There is just no way around it because Romans 9, 10 and 11 unquestionably all go together. So much so that some have thought they are almost like a whole other self-contained book, or afterthought, or add on to what Paul has already written in the first eight chapters. I’ll try and show you today how they really are connected and an important and necessary part of the book and we’ll get into the first five verses and part of verse 6 today.
This is an exciting series for several reasons. One, because of the questions it raises and answers. Things like how can you trust God’s word? Is God unfair or unjust if he only saves some and not others? Does God even do such a thing and if so why? What really is the gospel and how do you really become a believer in it? And what the heck is the deal with Israel? The Bible talks a ton about the Jews and Israel, why are they important and does Israel fit at all into the picture of what God has planned ahead in the future? Does God know or even determine the future? Those are good questions which deserve good answers.
All of these questions and the answers of Romans cause the reader and the author of Romans to say as the conclusion of these three chapters does, “Oh the depth of the riches and the wisdom and knowledge of God! How unreachable are his judgments and how inscrutable his ways…For from him and through him and to him are all things. To him be glory forever! (Rom 11:33,36). God is God and his God(ness) is truly put out on display in these chapters.
So it’s going to be a good time. And the other cool thing about this series is that after we’re done with it, there’s only a few chapters of Romans left and then we’ll finish the book! We’ve been at it for three years. That’s how we do it here at The Resolved Church and I’ll say the same thing I do at the beginning of every new series we start about why.
One, because of the cultural distance, time distance, and language difference between us and the books of the Bible you just can’t not do it that way if you are going to try and let the text really speak for itself and not just read into it whatever you feel like. Some preachers like to do that, they read a text and then just sort of use it as a springboard to jump to the moon and talk about whatever they want to talk about. Not here. You have the right to throw things at me if I anyone else up here ever does that! We love the Bible to much to disgrace it in that way.

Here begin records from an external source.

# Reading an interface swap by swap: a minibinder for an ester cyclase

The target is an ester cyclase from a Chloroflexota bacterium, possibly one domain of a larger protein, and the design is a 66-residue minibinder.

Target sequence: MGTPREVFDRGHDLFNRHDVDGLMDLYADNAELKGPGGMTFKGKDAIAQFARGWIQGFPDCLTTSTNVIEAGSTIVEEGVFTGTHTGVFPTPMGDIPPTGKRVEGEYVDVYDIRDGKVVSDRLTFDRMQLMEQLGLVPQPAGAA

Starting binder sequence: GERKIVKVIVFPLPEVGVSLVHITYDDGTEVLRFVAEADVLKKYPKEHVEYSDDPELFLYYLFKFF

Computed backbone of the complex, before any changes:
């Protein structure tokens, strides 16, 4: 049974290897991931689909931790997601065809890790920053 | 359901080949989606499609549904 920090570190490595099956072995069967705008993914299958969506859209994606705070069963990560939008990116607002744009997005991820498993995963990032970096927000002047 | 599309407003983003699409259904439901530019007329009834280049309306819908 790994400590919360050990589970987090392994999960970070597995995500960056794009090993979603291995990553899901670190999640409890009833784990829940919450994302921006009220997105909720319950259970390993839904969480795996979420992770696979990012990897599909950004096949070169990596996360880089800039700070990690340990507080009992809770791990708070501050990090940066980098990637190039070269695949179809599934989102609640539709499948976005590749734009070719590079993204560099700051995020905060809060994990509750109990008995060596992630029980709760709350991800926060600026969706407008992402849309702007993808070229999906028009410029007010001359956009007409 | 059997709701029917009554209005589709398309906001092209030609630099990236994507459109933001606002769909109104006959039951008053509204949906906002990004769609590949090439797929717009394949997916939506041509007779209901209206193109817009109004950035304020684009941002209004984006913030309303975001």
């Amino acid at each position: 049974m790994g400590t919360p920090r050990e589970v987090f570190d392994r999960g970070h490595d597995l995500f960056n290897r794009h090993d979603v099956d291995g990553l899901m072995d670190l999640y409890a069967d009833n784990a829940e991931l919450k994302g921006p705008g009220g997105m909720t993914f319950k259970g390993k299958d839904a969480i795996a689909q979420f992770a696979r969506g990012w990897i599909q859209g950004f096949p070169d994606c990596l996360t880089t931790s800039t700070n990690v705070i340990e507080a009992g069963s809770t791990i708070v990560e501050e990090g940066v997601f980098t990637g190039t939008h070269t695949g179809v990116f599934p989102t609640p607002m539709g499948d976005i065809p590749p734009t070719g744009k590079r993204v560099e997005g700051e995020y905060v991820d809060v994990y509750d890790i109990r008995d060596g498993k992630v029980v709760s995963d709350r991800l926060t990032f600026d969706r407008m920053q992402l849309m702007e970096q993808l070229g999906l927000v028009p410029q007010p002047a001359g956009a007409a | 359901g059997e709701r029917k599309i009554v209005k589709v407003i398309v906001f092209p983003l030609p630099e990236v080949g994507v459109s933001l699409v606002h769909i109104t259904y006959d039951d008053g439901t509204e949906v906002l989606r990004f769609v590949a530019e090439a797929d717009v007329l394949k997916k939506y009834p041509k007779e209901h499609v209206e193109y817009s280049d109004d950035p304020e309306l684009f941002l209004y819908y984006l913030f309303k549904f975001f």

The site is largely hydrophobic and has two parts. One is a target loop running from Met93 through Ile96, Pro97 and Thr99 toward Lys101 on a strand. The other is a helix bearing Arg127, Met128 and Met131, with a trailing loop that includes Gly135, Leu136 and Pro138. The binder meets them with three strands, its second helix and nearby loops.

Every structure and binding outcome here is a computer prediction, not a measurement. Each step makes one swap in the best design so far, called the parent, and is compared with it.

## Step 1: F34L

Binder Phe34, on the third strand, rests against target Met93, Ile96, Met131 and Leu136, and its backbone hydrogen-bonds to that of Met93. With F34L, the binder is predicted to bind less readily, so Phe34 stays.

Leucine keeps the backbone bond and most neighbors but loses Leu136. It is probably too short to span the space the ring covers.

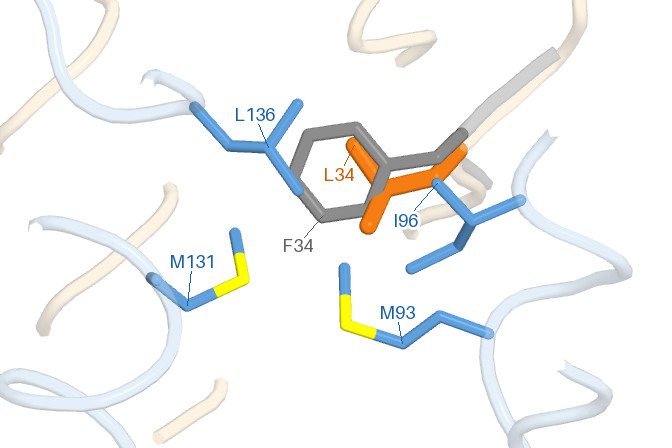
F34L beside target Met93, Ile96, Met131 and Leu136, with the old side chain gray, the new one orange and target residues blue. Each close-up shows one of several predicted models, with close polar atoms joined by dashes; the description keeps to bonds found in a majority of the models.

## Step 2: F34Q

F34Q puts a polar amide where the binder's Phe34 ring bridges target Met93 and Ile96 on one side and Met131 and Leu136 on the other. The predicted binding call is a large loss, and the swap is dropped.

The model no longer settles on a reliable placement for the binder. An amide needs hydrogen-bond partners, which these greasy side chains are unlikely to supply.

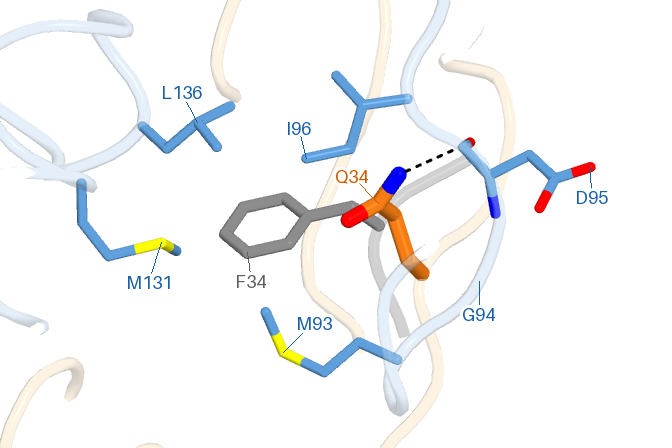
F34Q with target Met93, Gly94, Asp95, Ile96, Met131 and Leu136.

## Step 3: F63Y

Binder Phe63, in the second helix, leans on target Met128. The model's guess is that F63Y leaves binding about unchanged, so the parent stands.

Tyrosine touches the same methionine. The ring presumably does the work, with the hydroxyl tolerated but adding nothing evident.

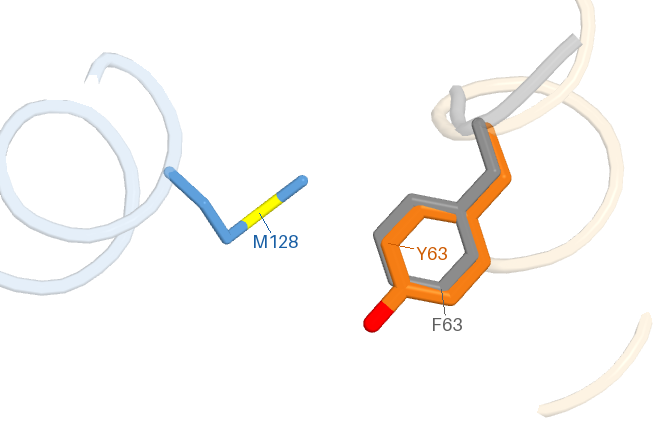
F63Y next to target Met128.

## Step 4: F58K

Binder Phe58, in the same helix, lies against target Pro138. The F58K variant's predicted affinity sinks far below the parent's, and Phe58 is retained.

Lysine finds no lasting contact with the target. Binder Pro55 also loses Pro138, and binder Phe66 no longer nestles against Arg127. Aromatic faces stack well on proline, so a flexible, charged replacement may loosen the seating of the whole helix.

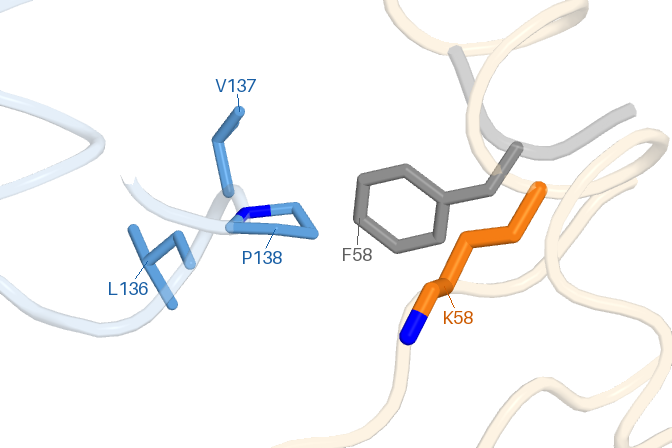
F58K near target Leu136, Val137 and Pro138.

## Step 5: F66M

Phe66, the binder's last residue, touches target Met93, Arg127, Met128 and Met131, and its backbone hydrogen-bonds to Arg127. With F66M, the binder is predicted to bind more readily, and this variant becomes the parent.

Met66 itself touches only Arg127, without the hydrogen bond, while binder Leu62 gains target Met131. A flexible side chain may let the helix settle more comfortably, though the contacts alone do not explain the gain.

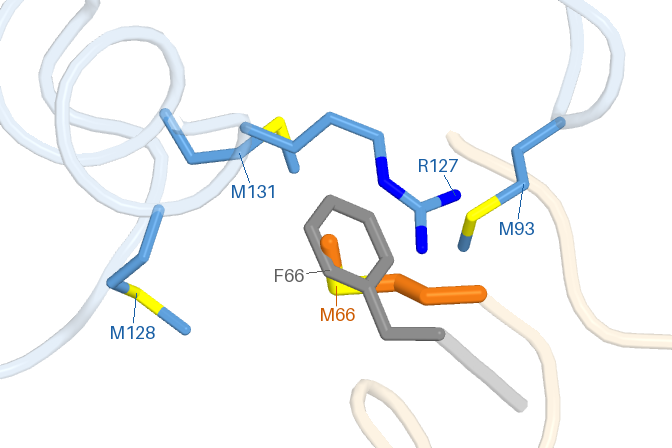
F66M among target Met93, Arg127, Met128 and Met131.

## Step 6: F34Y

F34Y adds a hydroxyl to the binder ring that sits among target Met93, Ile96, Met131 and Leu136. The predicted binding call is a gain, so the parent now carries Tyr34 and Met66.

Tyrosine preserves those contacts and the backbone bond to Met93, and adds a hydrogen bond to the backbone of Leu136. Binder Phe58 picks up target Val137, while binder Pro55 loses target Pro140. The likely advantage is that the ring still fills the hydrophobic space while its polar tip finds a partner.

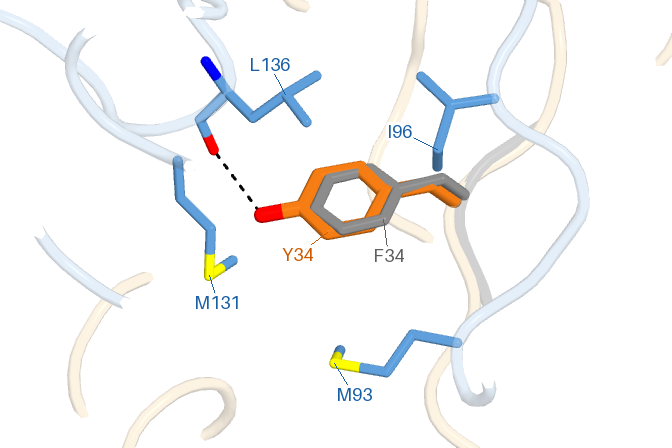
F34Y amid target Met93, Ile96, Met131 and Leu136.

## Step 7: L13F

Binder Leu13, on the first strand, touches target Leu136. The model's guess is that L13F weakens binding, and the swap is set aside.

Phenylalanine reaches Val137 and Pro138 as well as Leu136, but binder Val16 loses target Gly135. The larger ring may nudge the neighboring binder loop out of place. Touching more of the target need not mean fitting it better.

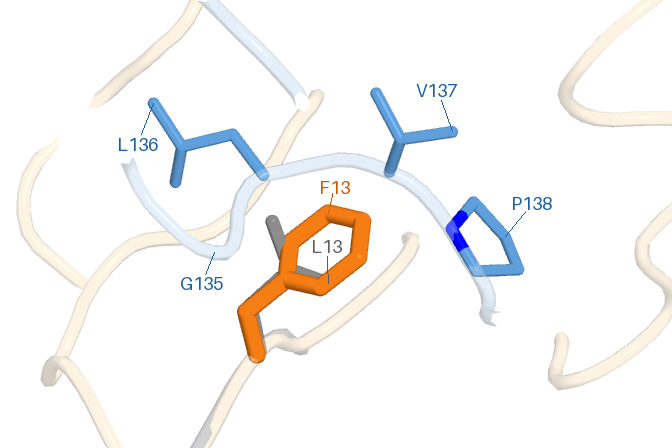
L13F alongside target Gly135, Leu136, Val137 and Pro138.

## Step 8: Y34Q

So that’s the first thing, if you really want to study the Bible as a church you got to do it books at a time. The second thing which comes out of that is our view of church. The reason we can study whole books of the Bible and take a few years on it is because we do not see church as an event, or a temporary thing, or as just one compartment of your life. We see church as family, a permanent thing, that is our lives, long term. Now some of you are in college or the military and will only be here for a limited time. We love you and are glad to have you. But our goal is to actually impact the city of San Diego long term. So we expect that if you are really part of this church you’ll be here three years later and be here every Sunday that you’re not away on vacation or sick. We’re in this together, for the glory of God’s name in San Diego.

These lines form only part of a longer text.